A History of Blacks and the Law

Data News Staff Edited Report In a country where the promise of liberty and justice for all appears in the founding documents. While this is a laudable goal, the United States continues to amend itself [...]

A History of Blacks and the Law

Data News Staff Edited Report

In a country where the promise of liberty and justice for all appears in the founding documents. While this is a laudable goal, the United States continues to amend itself into becoming a more perfect union. Blacks and the struggle for equal rights and protection is a journey that spans from1619 until today. Data News Weekly, in honor of Black History Month is giving our readers a brief snapshot of this history in hopes to educate, inform and inspire our community.

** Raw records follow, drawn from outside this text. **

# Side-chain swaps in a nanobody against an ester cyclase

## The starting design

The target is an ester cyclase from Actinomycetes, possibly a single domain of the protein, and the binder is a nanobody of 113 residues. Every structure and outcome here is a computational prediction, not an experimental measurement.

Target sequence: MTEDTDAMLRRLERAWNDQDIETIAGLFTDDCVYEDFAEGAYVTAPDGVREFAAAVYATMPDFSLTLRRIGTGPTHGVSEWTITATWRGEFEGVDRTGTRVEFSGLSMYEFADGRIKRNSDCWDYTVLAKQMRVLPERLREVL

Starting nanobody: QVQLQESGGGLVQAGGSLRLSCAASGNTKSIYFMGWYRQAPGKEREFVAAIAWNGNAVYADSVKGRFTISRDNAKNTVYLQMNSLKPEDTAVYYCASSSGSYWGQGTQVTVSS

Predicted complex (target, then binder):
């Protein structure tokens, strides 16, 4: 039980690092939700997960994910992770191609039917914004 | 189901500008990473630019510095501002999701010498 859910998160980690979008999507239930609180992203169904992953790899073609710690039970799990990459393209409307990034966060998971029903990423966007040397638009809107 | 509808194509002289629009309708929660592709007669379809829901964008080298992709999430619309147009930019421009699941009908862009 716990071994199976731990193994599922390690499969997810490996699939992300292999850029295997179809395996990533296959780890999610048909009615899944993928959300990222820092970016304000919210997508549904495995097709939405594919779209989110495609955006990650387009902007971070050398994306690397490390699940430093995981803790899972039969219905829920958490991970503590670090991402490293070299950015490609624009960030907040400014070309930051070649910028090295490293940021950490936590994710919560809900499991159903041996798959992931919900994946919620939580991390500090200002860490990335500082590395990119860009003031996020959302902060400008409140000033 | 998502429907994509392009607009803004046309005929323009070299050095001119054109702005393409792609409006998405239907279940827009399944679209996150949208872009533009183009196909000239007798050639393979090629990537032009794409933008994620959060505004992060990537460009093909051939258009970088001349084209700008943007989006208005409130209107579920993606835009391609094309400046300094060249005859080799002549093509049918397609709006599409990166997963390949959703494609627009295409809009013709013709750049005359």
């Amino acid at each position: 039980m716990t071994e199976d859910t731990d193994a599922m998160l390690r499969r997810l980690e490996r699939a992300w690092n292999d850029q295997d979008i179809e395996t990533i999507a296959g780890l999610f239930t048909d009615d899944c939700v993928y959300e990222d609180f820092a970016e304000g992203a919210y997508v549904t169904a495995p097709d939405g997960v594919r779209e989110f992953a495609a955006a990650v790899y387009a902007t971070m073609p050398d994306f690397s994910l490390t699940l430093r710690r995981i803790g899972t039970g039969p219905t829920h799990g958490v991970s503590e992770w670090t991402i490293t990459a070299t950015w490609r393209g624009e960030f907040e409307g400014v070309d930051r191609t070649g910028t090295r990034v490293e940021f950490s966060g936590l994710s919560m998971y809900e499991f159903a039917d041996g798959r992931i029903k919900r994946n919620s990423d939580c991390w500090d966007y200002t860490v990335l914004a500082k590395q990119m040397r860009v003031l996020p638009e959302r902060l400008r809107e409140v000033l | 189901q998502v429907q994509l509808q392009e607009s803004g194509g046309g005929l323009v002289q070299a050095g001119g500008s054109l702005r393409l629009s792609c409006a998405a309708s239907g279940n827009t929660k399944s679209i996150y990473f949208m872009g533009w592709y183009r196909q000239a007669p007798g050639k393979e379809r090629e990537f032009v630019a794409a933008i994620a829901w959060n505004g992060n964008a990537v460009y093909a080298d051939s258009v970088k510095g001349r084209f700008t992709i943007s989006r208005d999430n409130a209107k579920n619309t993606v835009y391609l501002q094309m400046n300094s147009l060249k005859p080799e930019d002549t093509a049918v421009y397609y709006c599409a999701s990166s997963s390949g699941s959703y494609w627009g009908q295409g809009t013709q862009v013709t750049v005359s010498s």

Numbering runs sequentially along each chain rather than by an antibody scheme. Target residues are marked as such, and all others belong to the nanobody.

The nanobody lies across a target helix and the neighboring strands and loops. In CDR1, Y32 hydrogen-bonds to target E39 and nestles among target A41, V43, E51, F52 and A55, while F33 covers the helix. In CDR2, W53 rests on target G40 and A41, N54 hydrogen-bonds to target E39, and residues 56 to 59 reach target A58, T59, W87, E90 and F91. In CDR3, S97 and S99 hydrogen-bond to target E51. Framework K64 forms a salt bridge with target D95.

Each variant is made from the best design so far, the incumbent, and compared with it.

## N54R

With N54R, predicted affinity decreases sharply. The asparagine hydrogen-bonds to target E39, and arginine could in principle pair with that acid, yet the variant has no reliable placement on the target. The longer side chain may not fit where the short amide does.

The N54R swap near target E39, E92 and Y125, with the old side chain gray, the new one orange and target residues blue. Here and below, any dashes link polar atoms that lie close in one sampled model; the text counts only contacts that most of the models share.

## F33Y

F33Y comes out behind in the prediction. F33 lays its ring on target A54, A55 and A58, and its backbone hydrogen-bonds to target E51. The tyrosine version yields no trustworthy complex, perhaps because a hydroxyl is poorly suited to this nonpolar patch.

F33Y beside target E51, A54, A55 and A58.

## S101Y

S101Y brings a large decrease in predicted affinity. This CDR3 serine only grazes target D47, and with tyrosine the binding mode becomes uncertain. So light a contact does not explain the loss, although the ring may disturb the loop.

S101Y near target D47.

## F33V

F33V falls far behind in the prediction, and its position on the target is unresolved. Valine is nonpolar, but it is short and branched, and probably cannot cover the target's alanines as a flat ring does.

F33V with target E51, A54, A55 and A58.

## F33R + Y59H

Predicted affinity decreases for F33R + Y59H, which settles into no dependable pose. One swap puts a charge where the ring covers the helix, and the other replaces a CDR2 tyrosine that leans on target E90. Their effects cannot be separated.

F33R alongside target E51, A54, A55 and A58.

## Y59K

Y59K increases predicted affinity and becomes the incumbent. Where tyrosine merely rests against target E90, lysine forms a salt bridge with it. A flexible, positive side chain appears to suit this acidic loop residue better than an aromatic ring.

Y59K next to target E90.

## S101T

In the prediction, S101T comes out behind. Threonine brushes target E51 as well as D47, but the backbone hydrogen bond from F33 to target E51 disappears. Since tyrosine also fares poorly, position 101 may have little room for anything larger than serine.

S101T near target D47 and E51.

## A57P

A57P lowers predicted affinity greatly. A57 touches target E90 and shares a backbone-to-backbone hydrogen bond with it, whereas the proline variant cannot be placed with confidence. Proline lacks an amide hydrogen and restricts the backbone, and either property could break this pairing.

September 17, 1668 — October 20, 1669
Casual Killing Act of 1669
Passed by the Virginia General Assembly, the Casual Killing Act declared that if a slave died while resisting his master, the master would be deemed not to have acted with malice. The law effectively made it legal for masters to kill their slaves at will in the process of inflicting punishment.

February 28, 1803
Ban on the Importation of “Any Negro, Mulatto, or Other Person of Colour” (Bold)
Fearing that anti-slavery sentiment would spread across the United States, Southern slaveowners sought to restrict the migration of Black Freeman. The 1803 act prohibited the importation of “any negro, mulatto, or other person of color, not being a native, a citizen, or a registered seaman, natives of countries beyond the Cape of Good Hope.”

March 6, 1857
Dred Scott v. Sanford
Amid increasing political division, Dread Scott, a slave, had been transported from a slave, from the slave holding State of Missouri to free areas where slavery was illegal. Scott sued for his freedom, claiming he had been freed when he was taken into a free U.S. territory. In a landmark decision, the Supreme Court held that Scott and other Black people, whether slave or free, were not citizens of the United States and could not enjoy the rights and privileges of the Constitution, including the right to sue.

June 19, 1865
Juneteenth
Although President Lincoln’s Emancipation Proclamation had officially outlawed slavery over two years earlier, this information only gradually spread throughout the country as Union troops advanced. June 19, 1865, marks the date that Major General Gordon Granger arrived in Galveston, Texas, at the far reaches of the Confederacy, and announced the end of both the Civil War and slavery.

March 27, 1876
United States v. Cruikshank
Following a disputed gubernatorial election in Louisiana that led to the massacre of dozens of African Americans by White supremacists, federal charges were brought against several Whites who had conspired to deprive citizens of their First and Second Amendment Rights. The Supreme Court reversed the convictions of White supremacist and severely weakened efforts to protect African Americans’ civil rights and left them at the mercy of state governments.

April 1, 1935
Scottsboro Case
Nine African American teenagers in Alabama were accused of raping two White women. In a case now considered a miscarriage of justice in the nation’s legal system, the rushed trial included an all-White jury and disruptive lynch mobs in a state that had long disenfranchised Blacks. All but two of the two teenagers served prison sentences, even though one of the alleged victims later admitted fabricated the rape story.

June 12, 1967
Loving v. Virginia
Mildred Loving, a woman of African American ancestry, was imprisoned along with her White husband Richard Loving for violating Virginia’s Racial Integrity Act of 1924, which criminalized marriage between White people and people of color. The Supreme Court held laws banning interracial marriages unconstitutional.

February 24, 2021
George Floyd Justice in Policing Act
In response to the police killings of George Floyd in Minnesota and Breonna Taylor in Kentucky, and other Black Americans, House Democrats introduced the George Floyd Justice in Policing Act to combat racial bias, excessive force, and misconduct in policing. The act seeks to hold law enforcement accountable for misconduct, improves transparency through data collection, and reforms police training and policies.